#### Material to process

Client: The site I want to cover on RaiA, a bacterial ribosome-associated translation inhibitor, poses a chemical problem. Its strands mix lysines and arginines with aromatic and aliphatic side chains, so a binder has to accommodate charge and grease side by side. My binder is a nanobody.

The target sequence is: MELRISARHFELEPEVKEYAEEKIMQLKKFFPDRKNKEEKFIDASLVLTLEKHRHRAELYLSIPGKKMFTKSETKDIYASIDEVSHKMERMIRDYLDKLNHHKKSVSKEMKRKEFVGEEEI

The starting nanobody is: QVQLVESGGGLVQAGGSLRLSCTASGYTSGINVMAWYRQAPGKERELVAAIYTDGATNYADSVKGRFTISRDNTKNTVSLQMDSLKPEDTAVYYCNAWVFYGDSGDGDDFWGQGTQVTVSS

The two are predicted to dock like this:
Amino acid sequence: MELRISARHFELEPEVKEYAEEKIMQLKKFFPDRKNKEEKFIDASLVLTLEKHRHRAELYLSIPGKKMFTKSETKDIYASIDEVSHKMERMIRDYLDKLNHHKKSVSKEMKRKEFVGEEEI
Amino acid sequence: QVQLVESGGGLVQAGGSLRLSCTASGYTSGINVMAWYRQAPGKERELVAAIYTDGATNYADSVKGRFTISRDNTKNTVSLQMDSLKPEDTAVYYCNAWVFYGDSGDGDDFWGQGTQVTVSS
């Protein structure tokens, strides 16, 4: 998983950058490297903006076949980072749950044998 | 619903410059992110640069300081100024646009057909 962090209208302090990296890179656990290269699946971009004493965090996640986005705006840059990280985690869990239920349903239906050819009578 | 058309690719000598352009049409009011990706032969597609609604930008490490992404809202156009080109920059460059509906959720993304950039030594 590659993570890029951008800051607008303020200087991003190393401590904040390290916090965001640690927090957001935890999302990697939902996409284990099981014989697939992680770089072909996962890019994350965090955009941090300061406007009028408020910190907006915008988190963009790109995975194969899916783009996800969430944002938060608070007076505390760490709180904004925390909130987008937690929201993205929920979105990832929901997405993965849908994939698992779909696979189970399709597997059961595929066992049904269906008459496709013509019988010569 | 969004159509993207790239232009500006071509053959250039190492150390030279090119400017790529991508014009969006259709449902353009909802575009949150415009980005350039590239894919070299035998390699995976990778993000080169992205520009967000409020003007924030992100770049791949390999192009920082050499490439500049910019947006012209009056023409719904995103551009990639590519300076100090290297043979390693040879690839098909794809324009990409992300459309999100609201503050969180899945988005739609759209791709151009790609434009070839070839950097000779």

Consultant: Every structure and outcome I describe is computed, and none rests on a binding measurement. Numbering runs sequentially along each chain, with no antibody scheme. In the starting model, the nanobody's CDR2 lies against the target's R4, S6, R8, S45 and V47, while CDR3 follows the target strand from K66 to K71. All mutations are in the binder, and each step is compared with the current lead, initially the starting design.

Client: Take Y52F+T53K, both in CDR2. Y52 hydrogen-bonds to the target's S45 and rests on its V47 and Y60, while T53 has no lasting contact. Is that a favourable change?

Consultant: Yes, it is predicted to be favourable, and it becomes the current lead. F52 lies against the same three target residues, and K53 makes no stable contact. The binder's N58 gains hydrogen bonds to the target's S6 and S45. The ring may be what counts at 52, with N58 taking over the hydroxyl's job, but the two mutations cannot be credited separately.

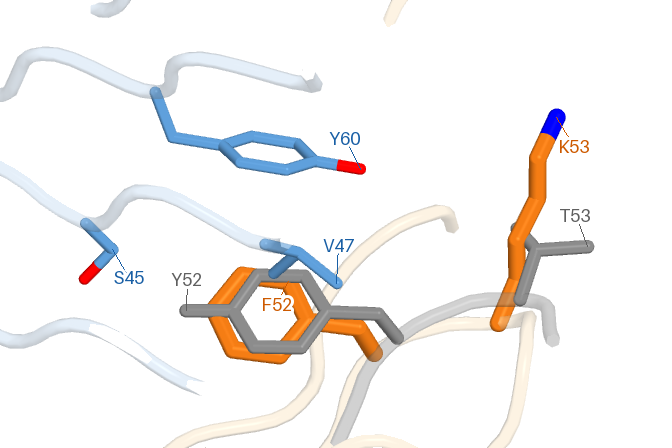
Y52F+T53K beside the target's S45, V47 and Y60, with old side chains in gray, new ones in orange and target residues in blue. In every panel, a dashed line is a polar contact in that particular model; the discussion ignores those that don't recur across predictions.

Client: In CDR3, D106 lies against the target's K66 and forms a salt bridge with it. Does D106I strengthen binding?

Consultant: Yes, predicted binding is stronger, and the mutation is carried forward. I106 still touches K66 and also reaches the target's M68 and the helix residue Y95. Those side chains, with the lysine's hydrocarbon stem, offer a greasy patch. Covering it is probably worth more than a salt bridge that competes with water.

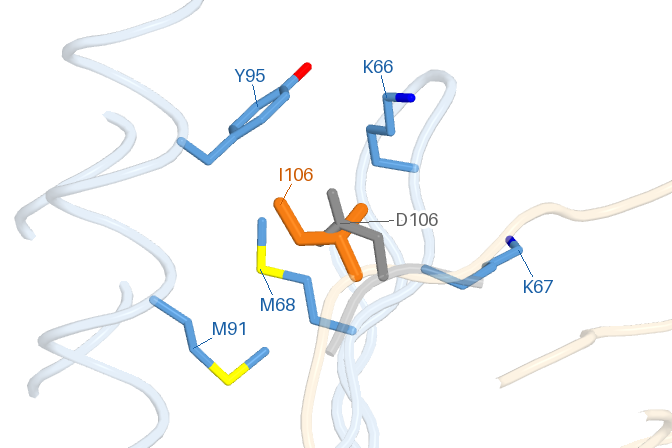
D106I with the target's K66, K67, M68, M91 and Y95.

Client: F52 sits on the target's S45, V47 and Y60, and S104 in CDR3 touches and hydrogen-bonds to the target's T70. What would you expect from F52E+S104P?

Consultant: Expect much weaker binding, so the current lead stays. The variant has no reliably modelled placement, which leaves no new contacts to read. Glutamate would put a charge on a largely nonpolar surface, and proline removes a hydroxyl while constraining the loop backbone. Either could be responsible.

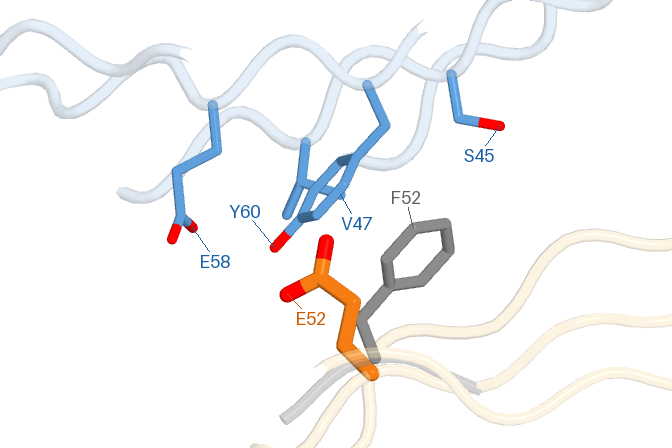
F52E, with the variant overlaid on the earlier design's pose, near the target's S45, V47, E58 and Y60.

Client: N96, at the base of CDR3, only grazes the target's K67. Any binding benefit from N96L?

#### Requirement
Repeat, exactly and only, the lines from the one containing "Consultant: Expect much" through the final line of the data, both ends included, leaving out any picture.

#### Response below
Consultant: Expect much weaker binding, so the current lead stays. The variant has no reliably modelled placement, which leaves no new contacts to read. Glutamate would put a charge on a largely nonpolar surface, and proline removes a hydroxyl while constraining the loop backbone. Either could be responsible.

F52E, with the variant overlaid on the earlier design's pose, near the target's S45, V47, E58 and Y60.

Client: N96, at the base of CDR3, only grazes the target's K67. Any binding benefit from N96L?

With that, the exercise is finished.